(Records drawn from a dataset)
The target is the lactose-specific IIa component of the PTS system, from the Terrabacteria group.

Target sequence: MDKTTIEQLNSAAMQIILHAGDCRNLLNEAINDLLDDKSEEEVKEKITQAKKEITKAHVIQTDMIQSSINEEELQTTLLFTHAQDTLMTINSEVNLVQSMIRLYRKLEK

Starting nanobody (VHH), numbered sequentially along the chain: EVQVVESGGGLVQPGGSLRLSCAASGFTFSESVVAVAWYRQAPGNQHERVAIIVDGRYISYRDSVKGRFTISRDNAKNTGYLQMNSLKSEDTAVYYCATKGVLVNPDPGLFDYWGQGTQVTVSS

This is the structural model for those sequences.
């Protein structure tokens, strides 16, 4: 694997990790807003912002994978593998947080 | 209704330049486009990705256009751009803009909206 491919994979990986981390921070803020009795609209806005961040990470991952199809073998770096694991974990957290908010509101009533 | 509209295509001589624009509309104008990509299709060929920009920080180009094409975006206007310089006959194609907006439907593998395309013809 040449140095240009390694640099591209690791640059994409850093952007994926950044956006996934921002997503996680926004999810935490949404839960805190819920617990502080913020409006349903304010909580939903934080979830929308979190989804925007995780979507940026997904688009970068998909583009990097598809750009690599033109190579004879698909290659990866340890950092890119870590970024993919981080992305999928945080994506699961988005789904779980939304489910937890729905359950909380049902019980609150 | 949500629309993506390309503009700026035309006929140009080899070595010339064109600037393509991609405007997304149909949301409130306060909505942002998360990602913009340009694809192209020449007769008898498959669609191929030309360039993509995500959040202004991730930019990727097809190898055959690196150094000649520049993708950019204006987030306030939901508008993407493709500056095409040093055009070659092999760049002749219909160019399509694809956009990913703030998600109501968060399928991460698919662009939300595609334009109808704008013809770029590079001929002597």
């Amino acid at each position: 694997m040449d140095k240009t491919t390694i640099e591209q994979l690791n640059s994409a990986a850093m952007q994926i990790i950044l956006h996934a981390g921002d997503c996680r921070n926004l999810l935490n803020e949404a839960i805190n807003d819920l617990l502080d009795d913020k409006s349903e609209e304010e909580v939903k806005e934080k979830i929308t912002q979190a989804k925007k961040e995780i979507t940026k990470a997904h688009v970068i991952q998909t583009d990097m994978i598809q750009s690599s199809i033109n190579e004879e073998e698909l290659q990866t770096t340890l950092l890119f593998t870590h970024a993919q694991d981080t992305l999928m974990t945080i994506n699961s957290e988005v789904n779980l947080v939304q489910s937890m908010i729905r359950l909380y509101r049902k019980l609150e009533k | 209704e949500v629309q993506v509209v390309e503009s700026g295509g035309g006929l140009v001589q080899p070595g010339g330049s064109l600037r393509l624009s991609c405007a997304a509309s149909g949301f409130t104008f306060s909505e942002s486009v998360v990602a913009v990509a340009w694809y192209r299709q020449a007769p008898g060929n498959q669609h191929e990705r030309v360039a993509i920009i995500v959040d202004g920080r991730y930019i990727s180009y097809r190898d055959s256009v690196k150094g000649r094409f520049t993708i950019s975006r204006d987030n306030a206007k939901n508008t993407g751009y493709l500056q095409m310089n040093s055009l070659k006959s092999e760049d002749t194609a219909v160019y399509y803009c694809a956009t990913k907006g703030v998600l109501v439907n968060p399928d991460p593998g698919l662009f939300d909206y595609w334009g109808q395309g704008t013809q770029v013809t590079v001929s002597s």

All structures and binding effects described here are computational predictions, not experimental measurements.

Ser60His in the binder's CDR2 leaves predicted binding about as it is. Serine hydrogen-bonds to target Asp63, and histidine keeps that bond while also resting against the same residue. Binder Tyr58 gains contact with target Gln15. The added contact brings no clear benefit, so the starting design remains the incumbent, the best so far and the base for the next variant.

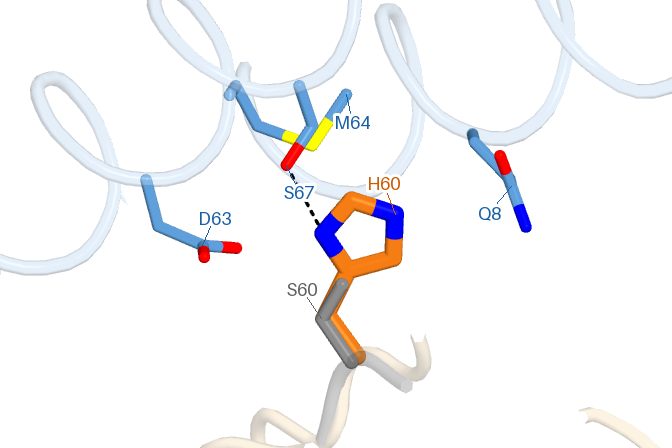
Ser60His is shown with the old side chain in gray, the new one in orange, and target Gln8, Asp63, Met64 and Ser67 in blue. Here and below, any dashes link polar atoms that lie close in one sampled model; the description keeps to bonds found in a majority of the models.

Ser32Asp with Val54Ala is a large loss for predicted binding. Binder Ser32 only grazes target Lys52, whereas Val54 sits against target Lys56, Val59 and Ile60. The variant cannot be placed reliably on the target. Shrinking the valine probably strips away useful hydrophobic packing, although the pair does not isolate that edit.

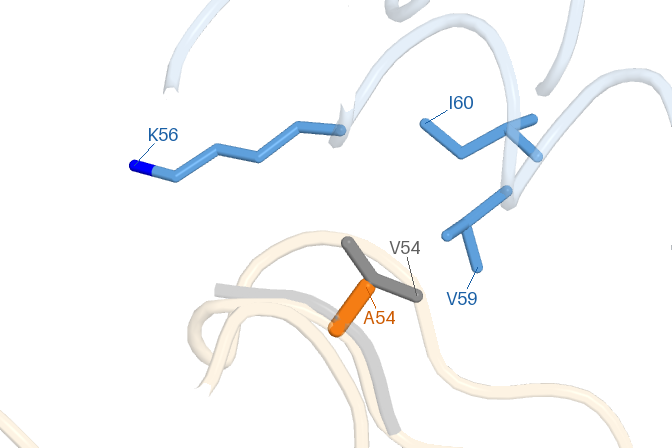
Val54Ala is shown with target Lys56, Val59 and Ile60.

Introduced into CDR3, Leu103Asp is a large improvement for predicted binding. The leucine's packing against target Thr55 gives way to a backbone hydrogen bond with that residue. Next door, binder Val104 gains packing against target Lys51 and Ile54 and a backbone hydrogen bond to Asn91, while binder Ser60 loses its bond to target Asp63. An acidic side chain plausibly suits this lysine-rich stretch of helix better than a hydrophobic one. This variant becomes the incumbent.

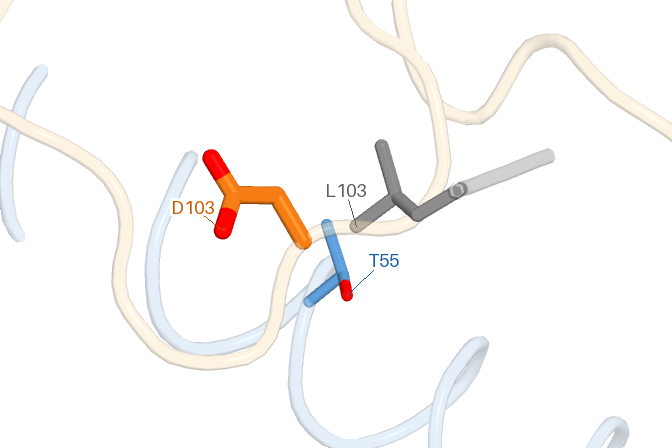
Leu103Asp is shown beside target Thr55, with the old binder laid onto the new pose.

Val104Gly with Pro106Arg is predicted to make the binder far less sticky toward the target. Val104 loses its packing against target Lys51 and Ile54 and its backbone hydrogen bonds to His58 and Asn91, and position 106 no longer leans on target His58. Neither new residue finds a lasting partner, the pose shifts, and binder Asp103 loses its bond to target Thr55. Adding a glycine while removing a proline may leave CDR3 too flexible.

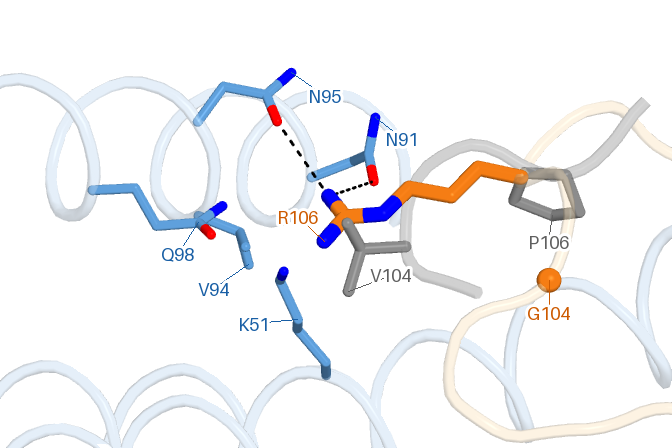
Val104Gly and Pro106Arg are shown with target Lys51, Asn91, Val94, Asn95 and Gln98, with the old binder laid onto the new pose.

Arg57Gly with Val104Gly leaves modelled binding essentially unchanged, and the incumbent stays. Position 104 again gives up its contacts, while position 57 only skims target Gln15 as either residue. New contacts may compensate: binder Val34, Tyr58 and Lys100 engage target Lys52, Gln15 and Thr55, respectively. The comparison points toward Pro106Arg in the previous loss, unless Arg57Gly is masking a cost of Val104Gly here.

= ABOUT THIS TASK =
The result should be a word-for-word restatement of all the data, without images.

= ANSWER SPACE =
The target is the lactose-specific IIa component of the PTS system, from the Terrabacteria group.

Target sequence: MDKTTIEQLNSAAMQIILHAGDCRNLLNEAINDLLDDKSEEEVKEKITQAKKEITKAHVIQTDMIQSSINEEELQTTLLFTHAQDTLMTINSEVNLVQSMIRLYRKLEK

Starting nanobody (VHH), numbered sequentially along the chain: EVQVVESGGGLVQPGGSLRLSCAASGFTFSESVVAVAWYRQAPGNQHERVAIIVDGRYISYRDSVKGRFTISRDNAKNTGYLQMNSLKSEDTAVYYCATKGVLVNPDPGLFDYWGQGTQVTVSS

This is the structural model for those sequences.
């Protein structure tokens, strides 16, 4: 694997990790807003912002994978593998947080 | 209704330049486009990705256009751009803009909206 491919994979990986981390921070803020009795609209806005961040990470991952199809073998770096694991974990957290908010509101009533 | 509209295509001589624009509309104008990509299709060929920009920080180009094409975006206007310089006959194609907006439907593998395309013809 040449140095240009390694640099591209690791640059994409850093952007994926950044956006996934921002997503996680926004999810935490949404839960805190819920617990502080913020409006349903304010909580939903934080979830929308979190989804925007995780979507940026997904688009970068998909583009990097598809750009690599033109190579004879698909290659990866340890950092890119870590970024993919981080992305999928945080994506699961988005789904779980939304489910937890729905359950909380049902019980609150 | 949500629309993506390309503009700026035309006929140009080899070595010339064109600037393509991609405007997304149909949301409130306060909505942002998360990602913009340009694809192209020449007769008898498959669609191929030309360039993509995500959040202004991730930019990727097809190898055959690196150094000649520049993708950019204006987030306030939901508008993407493709500056095409040093055009070659092999760049002749219909160019399509694809956009990913703030998600109501968060399928991460698919662009939300595609334009109808704008013809770029590079001929002597």
């Amino acid at each position: 694997m040449d140095k240009t491919t390694i640099e591209q994979l690791n640059s994409a990986a850093m952007q994926i990790i950044l956006h996934a981390g921002d997503c996680r921070n926004l999810l935490n803020e949404a839960i805190n807003d819920l617990l502080d009795d913020k409006s349903e609209e304010e909580v939903k806005e934080k979830i929308t912002q979190a989804k925007k961040e995780i979507t940026k990470a997904h688009v970068i991952q998909t583009d990097m994978i598809q750009s690599s199809i033109n190579e004879e073998e698909l290659q990866t770096t340890l950092l890119f593998t870590h970024a993919q694991d981080t992305l999928m974990t945080i994506n699961s957290e988005v789904n779980l947080v939304q489910s937890m908010i729905r359950l909380y509101r049902k019980l609150e009533k | 209704e949500v629309q993506v509209v390309e503009s700026g295509g035309g006929l140009v001589q080899p070595g010339g330049s064109l600037r393509l624009s991609c405007a997304a509309s149909g949301f409130t104008f306060s909505e942002s486009v998360v990602a913009v990509a340009w694809y192209r299709q020449a007769p008898g060929n498959q669609h191929e990705r030309v360039a993509i920009i995500v959040d202004g920080r991730y930019i990727s180009y097809r190898d055959s256009v690196k150094g000649r094409f520049t993708i950019s975006r204006d987030n306030a206007k939901n508008t993407g751009y493709l500056q095409m310089n040093s055009l070659k006959s092999e760049d002749t194609a219909v160019y399509y803009c694809a956009t990913k907006g703030v998600l109501v439907n968060p399928d991460p593998g698919l662009f939300d909206y595609w334009g109808q395309g704008t013809q770029v013809t590079v001929s002597s």

All structures and binding effects described here are computational predictions, not experimental measurements.

Ser60His in the binder's CDR2 leaves predicted binding about as it is. Serine hydrogen-bonds to target Asp63, and histidine keeps that bond while also resting against the same residue. Binder Tyr58 gains contact with target Gln15. The added contact brings no clear benefit, so the starting design remains the incumbent, the best so far and the base for the next variant.

Ser60His is shown with the old side chain in gray, the new one in orange, and target Gln8, Asp63, Met64 and Ser67 in blue. Here and below, any dashes link polar atoms that lie close in one sampled model; the description keeps to bonds found in a majority of the models.

Ser32Asp with Val54Ala is a large loss for predicted binding. Binder Ser32 only grazes target Lys52, whereas Val54 sits against target Lys56, Val59 and Ile60. The variant cannot be placed reliably on the target. Shrinking the valine probably strips away useful hydrophobic packing, although the pair does not isolate that edit.

Val54Ala is shown with target Lys56, Val59 and Ile60.

Introduced into CDR3, Leu103Asp is a large improvement for predicted binding. The leucine's packing against target Thr55 gives way to a backbone hydrogen bond with that residue. Next door, binder Val104 gains packing against target Lys51 and Ile54 and a backbone hydrogen bond to Asn91, while binder Ser60 loses its bond to target Asp63. An acidic side chain plausibly suits this lysine-rich stretch of helix better than a hydrophobic one. This variant becomes the incumbent.

Leu103Asp is shown beside target Thr55, with the old binder laid onto the new pose.

Val104Gly with Pro106Arg is predicted to make the binder far less sticky toward the target. Val104 loses its packing against target Lys51 and Ile54 and its backbone hydrogen bonds to His58 and Asn91, and position 106 no longer leans on target His58. Neither new residue finds a lasting partner, the pose shifts, and binder Asp103 loses its bond to target Thr55. Adding a glycine while removing a proline may leave CDR3 too flexible.

Val104Gly and Pro106Arg are shown with target Lys51, Asn91, Val94, Asn95 and Gln98, with the old binder laid onto the new pose.

Arg57Gly with Val104Gly leaves modelled binding essentially unchanged, and the incumbent stays. Position 104 again gives up its contacts, while position 57 only skims target Gln15 as either residue. New contacts may compensate: binder Val34, Tyr58 and Lys100 engage target Lys52, Gln15 and Thr55, respectively. The comparison points toward Pro106Arg in the previous loss, unless Arg57Gly is masking a cost of Val104Gly here.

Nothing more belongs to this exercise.